**Assignment**
Pick out each line in these entries that contains the string "current".

Data in this exercise Block Start

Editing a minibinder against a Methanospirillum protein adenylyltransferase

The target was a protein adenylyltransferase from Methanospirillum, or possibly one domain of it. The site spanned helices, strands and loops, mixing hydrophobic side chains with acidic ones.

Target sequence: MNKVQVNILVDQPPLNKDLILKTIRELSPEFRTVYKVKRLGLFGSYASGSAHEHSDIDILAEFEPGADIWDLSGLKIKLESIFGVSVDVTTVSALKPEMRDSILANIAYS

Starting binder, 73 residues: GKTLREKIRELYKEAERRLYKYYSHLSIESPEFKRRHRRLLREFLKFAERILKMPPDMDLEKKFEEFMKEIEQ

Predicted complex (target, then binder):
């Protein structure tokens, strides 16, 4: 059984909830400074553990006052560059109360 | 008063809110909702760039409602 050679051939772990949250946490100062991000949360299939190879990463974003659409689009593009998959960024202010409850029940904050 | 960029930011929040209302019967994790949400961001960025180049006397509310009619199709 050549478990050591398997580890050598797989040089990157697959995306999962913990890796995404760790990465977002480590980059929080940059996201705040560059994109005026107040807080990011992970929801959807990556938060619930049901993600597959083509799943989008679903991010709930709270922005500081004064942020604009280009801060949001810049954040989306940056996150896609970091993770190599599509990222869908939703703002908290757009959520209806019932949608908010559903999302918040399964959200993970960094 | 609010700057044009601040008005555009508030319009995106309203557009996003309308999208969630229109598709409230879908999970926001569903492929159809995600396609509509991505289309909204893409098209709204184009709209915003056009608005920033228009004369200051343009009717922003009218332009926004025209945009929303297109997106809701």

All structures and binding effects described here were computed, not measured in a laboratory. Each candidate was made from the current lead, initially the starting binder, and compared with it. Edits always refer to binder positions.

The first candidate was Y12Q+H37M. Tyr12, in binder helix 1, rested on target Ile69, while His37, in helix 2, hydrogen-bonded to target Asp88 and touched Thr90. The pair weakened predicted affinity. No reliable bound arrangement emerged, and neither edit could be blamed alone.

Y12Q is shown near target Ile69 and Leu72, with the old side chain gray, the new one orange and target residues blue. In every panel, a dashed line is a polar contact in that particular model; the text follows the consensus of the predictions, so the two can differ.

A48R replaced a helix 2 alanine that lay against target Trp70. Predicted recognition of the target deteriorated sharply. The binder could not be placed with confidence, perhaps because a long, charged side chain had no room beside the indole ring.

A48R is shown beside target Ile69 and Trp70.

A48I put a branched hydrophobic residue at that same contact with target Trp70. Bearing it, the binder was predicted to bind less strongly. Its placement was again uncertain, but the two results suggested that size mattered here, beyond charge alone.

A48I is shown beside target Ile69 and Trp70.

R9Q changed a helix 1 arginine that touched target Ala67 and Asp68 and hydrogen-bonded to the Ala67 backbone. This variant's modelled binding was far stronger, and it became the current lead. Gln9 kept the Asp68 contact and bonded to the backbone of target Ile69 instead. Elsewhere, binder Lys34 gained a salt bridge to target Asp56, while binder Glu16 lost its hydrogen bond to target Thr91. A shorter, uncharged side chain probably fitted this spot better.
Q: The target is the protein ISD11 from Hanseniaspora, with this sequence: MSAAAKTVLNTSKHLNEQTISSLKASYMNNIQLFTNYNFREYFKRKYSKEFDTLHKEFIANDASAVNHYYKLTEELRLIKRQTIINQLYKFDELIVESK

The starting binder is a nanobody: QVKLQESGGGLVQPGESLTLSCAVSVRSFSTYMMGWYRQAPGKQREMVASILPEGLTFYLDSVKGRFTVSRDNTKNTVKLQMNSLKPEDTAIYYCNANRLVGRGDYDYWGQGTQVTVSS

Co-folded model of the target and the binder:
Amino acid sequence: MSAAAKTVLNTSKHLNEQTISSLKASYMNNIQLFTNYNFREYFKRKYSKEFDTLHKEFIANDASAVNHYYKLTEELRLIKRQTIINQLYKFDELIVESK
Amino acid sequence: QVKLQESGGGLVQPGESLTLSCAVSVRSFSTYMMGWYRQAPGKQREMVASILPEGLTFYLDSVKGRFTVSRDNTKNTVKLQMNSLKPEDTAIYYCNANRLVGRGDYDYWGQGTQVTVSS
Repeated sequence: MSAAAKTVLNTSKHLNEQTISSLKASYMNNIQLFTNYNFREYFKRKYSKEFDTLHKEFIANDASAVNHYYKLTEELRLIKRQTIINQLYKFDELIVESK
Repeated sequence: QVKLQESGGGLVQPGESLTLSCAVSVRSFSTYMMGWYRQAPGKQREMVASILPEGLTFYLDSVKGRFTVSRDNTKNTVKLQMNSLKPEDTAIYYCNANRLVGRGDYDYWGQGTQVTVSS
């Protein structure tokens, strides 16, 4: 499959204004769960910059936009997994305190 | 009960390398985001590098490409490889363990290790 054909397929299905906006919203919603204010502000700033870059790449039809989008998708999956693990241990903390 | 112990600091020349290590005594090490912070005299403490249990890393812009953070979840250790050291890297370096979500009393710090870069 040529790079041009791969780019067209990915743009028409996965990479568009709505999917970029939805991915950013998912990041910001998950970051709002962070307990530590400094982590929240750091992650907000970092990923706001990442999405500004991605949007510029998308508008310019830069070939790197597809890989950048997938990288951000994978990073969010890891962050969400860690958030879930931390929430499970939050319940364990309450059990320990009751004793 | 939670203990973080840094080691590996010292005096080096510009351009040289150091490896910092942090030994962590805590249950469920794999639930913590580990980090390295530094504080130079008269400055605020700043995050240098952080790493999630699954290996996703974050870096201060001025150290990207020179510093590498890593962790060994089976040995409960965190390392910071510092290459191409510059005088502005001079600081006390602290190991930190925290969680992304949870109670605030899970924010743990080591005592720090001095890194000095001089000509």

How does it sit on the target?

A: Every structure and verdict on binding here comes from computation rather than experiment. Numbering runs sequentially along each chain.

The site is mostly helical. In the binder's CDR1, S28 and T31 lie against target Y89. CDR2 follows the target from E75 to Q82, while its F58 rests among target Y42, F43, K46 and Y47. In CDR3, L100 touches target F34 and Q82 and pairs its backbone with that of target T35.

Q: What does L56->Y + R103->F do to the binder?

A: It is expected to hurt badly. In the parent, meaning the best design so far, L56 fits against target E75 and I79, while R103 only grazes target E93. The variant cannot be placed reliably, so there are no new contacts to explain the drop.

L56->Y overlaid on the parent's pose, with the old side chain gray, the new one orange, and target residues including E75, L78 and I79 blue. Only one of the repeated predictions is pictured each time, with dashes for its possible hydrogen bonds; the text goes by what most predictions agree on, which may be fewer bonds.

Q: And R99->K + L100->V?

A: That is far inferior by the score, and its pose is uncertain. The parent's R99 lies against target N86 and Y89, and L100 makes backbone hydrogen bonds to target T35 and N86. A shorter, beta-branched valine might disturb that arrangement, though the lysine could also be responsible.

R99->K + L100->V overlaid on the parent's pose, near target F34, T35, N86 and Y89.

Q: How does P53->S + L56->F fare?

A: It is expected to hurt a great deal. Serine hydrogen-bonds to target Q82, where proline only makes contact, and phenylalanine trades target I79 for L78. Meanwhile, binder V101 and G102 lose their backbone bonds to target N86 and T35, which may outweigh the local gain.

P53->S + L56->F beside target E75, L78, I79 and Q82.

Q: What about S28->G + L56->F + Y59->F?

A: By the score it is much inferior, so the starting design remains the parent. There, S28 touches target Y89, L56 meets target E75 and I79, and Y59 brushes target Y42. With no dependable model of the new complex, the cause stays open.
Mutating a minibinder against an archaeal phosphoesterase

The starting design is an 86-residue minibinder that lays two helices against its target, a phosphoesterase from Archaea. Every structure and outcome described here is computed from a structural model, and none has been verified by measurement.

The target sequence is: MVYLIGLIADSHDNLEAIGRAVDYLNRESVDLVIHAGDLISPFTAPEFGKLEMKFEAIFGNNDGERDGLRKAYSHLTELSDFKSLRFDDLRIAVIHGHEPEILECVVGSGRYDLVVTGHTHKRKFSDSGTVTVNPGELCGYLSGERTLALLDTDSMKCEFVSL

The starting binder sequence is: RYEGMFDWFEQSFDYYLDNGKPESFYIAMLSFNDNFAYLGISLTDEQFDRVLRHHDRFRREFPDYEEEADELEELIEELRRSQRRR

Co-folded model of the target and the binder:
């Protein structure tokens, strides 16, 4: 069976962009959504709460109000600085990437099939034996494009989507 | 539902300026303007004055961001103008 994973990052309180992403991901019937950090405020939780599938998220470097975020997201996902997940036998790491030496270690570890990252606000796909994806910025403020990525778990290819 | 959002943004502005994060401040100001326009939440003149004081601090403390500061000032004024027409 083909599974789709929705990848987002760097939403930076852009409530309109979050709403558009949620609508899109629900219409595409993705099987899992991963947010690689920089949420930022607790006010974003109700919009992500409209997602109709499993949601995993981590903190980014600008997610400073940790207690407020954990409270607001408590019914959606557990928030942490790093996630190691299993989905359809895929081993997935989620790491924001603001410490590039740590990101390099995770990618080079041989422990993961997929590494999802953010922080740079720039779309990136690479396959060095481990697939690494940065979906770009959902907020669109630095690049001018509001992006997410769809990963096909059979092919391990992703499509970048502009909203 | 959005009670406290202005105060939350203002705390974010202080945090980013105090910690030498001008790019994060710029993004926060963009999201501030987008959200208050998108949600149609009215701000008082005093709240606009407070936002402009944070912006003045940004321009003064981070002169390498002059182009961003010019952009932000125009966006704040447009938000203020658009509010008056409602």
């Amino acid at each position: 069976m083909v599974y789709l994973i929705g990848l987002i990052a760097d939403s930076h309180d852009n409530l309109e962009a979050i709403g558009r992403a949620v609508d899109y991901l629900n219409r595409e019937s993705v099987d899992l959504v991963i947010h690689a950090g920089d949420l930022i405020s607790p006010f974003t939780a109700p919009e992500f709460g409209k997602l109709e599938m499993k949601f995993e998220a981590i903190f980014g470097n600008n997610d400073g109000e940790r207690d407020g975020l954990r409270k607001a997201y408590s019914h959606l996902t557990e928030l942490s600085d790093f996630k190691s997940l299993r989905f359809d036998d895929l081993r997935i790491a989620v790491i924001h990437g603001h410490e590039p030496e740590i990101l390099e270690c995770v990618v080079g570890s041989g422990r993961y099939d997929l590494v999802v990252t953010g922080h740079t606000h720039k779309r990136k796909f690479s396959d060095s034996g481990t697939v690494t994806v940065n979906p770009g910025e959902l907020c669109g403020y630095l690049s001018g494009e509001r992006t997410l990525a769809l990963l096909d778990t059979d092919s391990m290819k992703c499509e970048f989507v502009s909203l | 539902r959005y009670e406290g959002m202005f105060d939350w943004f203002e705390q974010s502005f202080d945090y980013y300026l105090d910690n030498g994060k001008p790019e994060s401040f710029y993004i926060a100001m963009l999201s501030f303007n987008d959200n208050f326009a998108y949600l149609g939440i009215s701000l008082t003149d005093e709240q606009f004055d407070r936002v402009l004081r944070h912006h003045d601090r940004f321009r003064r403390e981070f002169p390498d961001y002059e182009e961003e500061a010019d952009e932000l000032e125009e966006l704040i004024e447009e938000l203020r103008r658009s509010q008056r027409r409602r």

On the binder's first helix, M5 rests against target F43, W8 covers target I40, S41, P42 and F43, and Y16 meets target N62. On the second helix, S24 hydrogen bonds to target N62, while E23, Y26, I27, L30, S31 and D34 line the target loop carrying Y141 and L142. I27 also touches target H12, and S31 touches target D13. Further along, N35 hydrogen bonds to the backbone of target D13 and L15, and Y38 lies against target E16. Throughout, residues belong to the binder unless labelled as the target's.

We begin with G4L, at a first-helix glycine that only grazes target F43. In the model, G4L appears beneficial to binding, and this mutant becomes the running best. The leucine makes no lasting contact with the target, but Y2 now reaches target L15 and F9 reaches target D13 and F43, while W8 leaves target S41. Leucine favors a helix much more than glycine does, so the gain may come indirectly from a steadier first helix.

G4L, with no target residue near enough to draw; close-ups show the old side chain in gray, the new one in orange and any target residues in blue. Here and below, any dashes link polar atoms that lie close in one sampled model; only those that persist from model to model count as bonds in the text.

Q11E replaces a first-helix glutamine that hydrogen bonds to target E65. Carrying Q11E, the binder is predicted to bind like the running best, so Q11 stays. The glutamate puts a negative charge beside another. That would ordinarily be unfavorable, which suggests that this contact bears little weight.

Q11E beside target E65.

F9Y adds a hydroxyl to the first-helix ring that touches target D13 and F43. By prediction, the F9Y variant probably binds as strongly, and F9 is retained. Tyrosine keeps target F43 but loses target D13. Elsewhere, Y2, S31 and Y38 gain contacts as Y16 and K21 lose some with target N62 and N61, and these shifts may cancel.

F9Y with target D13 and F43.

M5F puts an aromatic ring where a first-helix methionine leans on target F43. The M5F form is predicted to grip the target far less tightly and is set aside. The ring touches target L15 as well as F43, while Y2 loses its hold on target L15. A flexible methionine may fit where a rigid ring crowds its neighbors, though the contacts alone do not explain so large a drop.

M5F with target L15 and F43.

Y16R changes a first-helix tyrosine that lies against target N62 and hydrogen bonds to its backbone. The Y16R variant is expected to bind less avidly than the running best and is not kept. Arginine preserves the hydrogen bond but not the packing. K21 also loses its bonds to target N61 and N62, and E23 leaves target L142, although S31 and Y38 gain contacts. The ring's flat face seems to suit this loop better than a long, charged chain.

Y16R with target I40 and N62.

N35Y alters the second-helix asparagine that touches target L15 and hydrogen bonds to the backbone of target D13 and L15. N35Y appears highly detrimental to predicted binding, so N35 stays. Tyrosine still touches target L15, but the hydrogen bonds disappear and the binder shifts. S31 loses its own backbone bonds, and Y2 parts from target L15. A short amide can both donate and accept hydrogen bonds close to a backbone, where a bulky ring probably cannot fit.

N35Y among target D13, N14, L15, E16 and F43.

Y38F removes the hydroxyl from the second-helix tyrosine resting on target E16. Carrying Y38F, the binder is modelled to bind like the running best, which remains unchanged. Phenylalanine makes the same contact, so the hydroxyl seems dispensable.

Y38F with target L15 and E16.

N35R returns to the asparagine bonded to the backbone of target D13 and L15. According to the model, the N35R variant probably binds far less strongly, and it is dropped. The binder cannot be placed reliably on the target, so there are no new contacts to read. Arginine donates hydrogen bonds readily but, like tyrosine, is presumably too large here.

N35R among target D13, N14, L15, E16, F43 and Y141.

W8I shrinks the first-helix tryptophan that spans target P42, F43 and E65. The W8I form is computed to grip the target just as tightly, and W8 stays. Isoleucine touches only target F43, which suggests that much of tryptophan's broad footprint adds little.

Data in this exercise Block End

**Result**
All structures and binding effects described here were computed, not measured in a laboratory. Each candidate was made from the current lead, initially the starting binder, and compared with it. Edits always refer to binder positions.
R9Q changed a helix 1 arginine that touched target Ala67 and Asp68 and hydrogen-bonded to the Ala67 backbone. This variant's modelled binding was far stronger, and it became the current lead. Gln9 kept the Asp68 contact and bonded to the backbone of target Ile69 instead. Elsewhere, binder Lys34 gained a salt bridge to target Asp56, while binder Glu16 lost its hydrogen bond to target Thr91. A shorter, uncharged side chain probably fitted this spot better.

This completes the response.